▸ **WHAT YOU HAVE TO DO**:
Your reply should hold only the lines from the records below where "containing" occurs.

————

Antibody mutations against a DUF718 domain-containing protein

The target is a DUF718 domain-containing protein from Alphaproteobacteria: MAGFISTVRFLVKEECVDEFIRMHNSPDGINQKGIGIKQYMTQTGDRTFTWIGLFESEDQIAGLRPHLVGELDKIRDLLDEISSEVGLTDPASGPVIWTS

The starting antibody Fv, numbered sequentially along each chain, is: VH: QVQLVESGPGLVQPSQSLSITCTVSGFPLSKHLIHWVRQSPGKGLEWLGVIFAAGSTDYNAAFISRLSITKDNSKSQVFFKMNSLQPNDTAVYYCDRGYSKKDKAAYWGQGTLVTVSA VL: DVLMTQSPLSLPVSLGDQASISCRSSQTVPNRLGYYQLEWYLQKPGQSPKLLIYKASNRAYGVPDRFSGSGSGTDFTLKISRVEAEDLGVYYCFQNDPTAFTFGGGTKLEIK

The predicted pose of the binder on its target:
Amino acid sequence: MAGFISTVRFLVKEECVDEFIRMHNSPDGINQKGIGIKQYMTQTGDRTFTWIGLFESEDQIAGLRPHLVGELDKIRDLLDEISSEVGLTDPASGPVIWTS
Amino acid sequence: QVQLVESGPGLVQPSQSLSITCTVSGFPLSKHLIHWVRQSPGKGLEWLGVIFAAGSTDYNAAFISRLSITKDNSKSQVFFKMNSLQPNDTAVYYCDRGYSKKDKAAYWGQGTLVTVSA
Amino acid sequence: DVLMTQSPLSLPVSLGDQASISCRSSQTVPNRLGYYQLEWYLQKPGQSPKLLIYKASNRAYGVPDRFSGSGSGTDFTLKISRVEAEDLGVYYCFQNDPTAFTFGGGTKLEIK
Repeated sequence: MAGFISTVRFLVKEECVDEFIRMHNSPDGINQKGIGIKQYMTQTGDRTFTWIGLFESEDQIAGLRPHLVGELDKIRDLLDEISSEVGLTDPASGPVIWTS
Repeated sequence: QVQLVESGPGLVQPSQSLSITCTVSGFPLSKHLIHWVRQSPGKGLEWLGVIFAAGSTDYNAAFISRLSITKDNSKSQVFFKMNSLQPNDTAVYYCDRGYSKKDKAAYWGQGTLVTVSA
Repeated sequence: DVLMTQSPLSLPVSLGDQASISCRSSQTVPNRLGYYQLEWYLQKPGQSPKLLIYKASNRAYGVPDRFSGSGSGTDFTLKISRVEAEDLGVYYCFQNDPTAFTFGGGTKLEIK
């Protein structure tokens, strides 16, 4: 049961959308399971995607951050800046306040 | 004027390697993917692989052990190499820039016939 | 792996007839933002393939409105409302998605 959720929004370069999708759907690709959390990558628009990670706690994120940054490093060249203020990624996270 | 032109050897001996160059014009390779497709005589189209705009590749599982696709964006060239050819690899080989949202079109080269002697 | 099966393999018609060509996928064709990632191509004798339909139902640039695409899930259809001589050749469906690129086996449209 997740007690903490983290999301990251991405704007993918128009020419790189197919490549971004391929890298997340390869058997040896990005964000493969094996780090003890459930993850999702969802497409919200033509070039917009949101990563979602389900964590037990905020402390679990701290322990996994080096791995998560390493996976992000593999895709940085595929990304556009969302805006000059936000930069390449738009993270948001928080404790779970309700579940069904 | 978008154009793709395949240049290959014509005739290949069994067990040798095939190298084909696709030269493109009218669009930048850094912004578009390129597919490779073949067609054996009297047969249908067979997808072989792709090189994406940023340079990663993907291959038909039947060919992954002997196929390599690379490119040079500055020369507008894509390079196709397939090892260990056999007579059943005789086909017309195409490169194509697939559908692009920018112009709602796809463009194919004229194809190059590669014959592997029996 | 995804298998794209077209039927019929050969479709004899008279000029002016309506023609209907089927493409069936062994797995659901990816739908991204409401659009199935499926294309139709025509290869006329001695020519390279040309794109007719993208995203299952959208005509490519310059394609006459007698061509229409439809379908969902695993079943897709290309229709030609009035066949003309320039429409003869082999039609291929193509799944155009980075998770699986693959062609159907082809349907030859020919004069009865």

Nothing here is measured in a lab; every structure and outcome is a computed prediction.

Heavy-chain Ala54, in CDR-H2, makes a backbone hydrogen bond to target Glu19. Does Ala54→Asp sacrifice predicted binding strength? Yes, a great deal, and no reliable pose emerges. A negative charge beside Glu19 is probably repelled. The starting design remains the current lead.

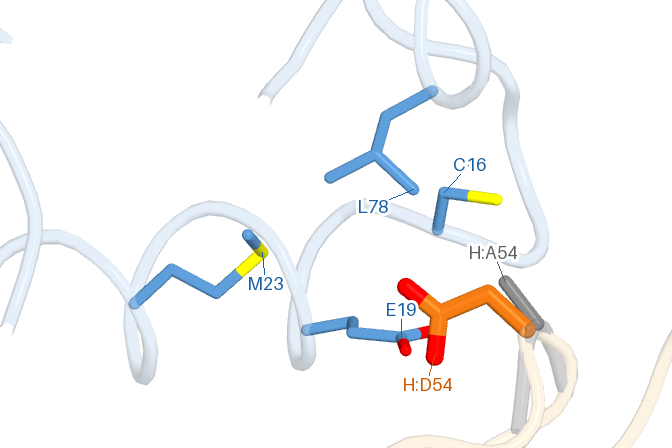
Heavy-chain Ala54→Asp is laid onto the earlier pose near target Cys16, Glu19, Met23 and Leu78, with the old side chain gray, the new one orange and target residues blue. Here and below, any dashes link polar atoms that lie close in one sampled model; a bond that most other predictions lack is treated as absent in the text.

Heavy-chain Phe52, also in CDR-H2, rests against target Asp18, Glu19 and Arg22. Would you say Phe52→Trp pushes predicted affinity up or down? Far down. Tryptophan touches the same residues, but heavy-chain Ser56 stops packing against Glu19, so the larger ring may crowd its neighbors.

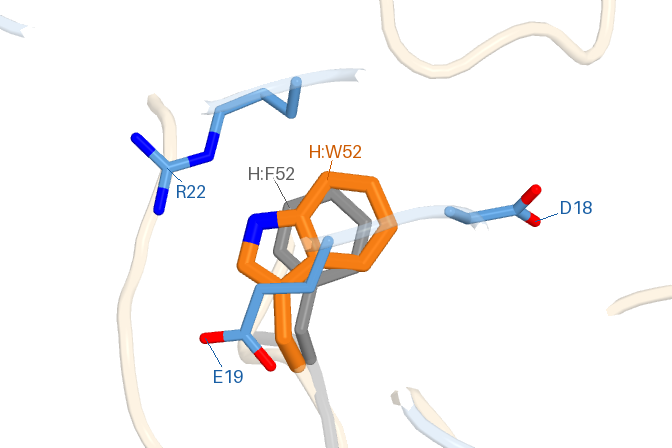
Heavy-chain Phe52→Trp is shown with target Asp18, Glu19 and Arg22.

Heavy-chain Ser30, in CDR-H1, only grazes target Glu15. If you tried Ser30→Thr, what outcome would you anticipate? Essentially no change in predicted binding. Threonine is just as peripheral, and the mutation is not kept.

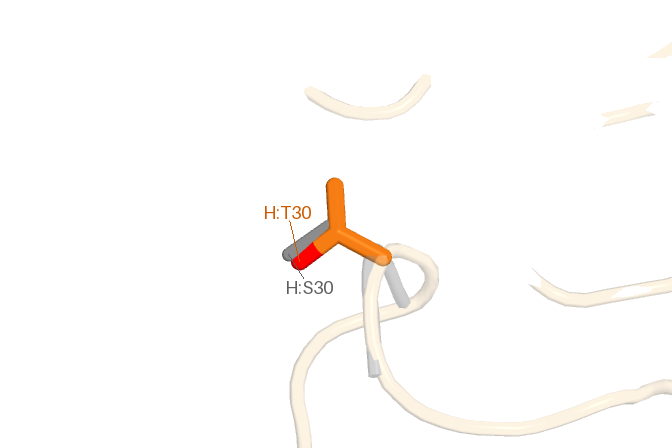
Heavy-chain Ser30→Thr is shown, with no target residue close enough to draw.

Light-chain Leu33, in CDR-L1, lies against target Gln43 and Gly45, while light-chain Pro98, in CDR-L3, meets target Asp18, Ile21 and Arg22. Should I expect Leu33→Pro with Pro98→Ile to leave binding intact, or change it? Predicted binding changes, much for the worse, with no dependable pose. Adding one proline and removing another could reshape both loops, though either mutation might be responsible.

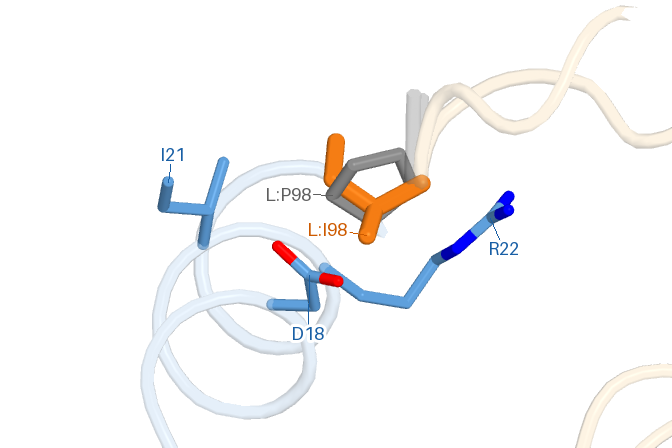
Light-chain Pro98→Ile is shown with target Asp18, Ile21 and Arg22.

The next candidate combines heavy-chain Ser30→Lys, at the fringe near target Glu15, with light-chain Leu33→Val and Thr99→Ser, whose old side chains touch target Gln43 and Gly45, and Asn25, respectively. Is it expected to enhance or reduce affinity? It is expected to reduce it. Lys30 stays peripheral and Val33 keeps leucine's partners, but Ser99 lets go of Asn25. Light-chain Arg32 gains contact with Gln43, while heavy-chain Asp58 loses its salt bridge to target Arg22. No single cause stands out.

————

▸ **RESPONSE AREA**:
Antibody mutations against a DUF718 domain-containing protein
The target is a DUF718 domain-containing protein from Alphaproteobacteria: MAGFISTVRFLVKEECVDEFIRMHNSPDGINQKGIGIKQYMTQTGDRTFTWIGLFESEDQIAGLRPHLVGELDKIRDLLDEISSEVGLTDPASGPVIWTS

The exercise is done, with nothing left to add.